A malicious campaign was found using a technique called Domain Fronting to mask command and control traffic by exploiting a legitimate Myanmar government-owned domain to route communications to a server controlled by an attacker in an attempt to evade the detection.
The threat, which was observed in September 2021, deployed Cobalt Strike payloads as a springboard to launch further attacks, with the adversary using a domain associated with the Myanmar Digital News Network, a state-owned digital newspaper, such as facade for their Beacons. .
“When Beacon is launched, it submits a DNS query for a legitimate, high-reputation domain hosted behind the Cloudflare infrastructure and changes the header of subsequent HTTPs requests to ask the CDN to direct traffic to a host controlled by an attacker Cisco researchers Talos Chetan Raghuprasad, Vanja Svajcer and Asheer Malhotra said in a technical analysis released Tuesday.

Originally released in 2012 to address perceived gaps in the Metasploit penetration testing and hacking framework, Cobalt Strike is a popular red team software used by penetration testers to emulate threat actor activity in a network. .
But as the utility simulates attacks by actually performing those attacks, the software has increasingly emerged as a formidable weapon in the hands of malware operators, who use it as an initial access payload allowing attackers to perform a wide range of post-attacks. operating activities, including lateral movements and deploy a wide range of malware.
Cobalt Strike Beacon Traffic |
While malicious actors can get Cobalt Strike by purchasing the tool directly from the vendor’s website for $ 3,500 per user for a one-year license, it can also be purchased on the dark web through underground hacking forums. , or, alternatively, get your hands on cracked, illegitimate versions of the software.
In the latest campaign seen by Talos, running the beacon causes the victim machine to send the initial DNS request to the government-owned host, while the actual command and control (C2) traffic is redirected stealthily towards a controlled attacker. server, effectively mimicking legitimate traffic patterns in an attempt to evade detection by security solutions.

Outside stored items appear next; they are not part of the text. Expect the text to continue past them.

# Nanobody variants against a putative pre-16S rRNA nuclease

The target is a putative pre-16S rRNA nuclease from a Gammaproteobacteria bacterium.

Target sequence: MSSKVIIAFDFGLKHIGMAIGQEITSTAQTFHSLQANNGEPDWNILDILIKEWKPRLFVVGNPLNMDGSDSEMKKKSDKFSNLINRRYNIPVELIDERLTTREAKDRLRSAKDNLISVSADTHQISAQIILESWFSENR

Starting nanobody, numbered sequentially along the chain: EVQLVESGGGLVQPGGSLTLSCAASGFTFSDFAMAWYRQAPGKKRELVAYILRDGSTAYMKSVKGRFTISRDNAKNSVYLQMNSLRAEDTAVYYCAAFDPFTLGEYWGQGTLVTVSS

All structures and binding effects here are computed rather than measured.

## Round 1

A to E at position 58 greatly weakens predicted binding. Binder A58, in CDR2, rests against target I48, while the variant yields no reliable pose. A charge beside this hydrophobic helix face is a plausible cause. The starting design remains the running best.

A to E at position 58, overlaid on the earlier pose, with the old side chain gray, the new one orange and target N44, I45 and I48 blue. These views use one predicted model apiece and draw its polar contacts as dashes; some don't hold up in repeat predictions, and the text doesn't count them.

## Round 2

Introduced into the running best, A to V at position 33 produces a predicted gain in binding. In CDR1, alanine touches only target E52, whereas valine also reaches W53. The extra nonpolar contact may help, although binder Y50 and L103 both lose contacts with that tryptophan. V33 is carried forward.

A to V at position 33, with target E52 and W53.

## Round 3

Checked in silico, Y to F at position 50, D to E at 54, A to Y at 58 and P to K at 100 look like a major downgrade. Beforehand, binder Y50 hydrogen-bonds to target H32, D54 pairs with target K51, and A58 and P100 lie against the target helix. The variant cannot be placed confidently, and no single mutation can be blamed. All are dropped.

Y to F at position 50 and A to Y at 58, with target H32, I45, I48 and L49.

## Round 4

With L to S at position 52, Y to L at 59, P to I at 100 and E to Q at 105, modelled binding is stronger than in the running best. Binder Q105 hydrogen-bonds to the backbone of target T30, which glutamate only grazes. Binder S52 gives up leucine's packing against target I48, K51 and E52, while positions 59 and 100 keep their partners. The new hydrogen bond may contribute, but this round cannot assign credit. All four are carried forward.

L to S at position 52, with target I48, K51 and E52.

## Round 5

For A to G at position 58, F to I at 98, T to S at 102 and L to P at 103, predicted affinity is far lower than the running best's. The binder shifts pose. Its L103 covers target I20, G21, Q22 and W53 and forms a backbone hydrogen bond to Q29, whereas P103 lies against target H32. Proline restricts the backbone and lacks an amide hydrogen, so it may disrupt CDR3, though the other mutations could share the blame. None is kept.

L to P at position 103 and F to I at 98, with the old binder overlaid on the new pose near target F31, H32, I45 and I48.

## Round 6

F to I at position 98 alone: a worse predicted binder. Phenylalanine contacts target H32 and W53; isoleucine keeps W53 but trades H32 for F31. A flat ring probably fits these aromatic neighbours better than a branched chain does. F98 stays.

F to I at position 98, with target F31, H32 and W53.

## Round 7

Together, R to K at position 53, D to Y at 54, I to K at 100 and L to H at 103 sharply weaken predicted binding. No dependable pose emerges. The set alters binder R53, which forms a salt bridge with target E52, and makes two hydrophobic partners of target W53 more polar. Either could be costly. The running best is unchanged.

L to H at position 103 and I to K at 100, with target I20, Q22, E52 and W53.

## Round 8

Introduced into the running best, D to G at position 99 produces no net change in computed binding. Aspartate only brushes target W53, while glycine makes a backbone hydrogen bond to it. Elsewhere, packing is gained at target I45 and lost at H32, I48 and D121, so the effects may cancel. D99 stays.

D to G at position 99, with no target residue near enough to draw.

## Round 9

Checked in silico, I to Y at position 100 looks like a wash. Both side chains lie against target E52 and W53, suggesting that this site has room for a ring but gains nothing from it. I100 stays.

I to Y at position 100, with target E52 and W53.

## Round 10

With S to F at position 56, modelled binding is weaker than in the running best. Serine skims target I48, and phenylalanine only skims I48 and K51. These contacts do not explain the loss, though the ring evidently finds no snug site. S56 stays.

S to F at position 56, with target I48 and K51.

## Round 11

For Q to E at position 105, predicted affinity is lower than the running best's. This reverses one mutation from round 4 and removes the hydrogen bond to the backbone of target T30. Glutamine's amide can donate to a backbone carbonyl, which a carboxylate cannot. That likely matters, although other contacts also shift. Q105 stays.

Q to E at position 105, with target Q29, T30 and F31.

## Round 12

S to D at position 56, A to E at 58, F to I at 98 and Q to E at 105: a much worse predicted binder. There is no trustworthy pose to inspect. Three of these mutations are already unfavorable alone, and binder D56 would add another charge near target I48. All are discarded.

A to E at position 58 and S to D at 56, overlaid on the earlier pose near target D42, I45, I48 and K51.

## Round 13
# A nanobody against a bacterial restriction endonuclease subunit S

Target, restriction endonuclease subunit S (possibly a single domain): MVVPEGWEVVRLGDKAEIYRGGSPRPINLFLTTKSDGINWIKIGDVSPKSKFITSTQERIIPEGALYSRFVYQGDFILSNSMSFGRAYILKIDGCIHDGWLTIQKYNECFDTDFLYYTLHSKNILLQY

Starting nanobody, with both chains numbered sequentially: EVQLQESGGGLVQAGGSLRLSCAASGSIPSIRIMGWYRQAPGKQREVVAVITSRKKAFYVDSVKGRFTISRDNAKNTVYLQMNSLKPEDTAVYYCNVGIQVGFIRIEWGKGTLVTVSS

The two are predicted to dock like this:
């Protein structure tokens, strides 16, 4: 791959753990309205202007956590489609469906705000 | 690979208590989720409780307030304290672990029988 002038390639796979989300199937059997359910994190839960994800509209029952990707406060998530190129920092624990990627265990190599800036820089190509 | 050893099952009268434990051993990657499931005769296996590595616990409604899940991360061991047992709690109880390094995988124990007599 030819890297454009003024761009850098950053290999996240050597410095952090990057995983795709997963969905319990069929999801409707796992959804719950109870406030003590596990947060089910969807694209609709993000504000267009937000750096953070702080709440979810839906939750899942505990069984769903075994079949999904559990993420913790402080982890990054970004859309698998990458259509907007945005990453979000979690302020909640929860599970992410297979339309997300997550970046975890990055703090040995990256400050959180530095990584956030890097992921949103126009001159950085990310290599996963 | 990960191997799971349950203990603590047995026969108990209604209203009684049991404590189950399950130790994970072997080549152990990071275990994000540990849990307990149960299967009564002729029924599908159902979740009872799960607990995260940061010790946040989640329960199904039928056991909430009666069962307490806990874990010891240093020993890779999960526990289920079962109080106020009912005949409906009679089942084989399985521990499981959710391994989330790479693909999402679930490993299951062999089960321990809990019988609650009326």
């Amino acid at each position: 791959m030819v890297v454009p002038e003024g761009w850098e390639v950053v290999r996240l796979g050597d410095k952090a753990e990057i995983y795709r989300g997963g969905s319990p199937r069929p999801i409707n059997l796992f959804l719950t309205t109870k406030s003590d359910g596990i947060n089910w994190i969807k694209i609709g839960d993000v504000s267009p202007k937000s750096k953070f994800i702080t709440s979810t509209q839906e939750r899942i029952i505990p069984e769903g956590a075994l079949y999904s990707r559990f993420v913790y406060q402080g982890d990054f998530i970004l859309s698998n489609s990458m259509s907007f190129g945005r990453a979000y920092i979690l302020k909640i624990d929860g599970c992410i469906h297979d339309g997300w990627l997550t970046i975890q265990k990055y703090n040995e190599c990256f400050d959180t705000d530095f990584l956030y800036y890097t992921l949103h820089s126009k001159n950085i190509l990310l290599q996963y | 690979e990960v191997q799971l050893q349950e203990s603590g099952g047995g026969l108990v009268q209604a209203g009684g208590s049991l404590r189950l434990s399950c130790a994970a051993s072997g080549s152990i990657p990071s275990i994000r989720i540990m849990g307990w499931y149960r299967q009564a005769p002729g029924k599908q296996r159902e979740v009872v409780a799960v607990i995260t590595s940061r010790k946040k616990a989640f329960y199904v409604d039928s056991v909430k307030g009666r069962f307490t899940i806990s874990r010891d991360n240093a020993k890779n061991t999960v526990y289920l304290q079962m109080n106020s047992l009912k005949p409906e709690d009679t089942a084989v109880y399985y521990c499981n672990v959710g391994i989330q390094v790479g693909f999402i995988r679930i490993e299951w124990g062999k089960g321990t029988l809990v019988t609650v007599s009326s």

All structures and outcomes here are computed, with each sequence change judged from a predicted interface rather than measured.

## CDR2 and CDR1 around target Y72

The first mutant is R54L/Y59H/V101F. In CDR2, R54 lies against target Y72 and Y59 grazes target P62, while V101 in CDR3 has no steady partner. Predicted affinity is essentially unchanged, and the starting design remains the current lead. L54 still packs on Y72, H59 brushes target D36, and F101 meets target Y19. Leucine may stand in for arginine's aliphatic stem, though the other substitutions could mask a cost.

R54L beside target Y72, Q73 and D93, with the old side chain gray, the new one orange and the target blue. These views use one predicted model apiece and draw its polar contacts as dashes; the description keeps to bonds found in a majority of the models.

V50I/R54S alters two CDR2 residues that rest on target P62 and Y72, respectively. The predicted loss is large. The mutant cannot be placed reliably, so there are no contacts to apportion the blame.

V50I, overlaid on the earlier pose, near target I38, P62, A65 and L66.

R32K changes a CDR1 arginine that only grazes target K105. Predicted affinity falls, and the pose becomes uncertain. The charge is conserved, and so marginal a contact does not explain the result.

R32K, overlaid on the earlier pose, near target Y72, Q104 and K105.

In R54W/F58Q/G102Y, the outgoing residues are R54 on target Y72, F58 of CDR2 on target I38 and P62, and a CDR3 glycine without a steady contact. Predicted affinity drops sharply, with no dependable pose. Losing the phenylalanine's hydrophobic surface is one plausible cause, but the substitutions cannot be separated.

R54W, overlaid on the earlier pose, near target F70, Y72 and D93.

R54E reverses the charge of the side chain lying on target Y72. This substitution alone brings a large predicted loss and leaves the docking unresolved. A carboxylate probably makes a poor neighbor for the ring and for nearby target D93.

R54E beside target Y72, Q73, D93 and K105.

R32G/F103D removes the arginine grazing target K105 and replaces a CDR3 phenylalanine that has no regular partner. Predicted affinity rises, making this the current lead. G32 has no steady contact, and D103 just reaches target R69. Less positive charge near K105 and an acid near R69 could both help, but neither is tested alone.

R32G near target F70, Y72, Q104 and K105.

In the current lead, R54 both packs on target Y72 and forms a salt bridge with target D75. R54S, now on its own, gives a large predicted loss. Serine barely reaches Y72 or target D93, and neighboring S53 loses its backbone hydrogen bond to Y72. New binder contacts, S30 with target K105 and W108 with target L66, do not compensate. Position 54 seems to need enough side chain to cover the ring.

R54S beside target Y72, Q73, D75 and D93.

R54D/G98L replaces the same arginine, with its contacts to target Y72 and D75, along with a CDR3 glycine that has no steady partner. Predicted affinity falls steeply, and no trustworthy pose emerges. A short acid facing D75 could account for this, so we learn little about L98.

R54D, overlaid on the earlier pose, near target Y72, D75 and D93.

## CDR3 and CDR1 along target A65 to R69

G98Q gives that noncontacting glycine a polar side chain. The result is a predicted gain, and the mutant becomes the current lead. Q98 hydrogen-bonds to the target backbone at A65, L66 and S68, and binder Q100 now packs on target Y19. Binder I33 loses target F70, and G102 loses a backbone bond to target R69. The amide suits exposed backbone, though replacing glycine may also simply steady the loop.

“While the default C2 domain was specified as www[.]mdn[.]government[.]mm, the traffic from the beacon has been redirected to the de facto C2 test[.]sweet lemon[.]net via the HTTP Get and POST metadata specified in the tag configuration, “the researchers said.” The DNS query for the initial host resolves to an IP address owned by Cloudflare which allows the attacker to use the domain front and send the traffic to the actual C2. host test[.]sweet lemon[.]net, also commissioned by Cloudflare. “
Server C2, however, is no longer active, according to the researchers, who noted that it is a Windows server running Internet Information Services (IIS).
“Domain fronting can be accomplished with a redirect between the malicious server and the target. Malicious actors can misuse various content delivery networks (CDNs) to configure service content redirects to content served by C2 hosts controlled by an attacker, ”the researchers said. . “Defenders should monitor their network traffic even to high reputation domains to identify potential domain front attacks with Cobalt Strike and other offensive tools.”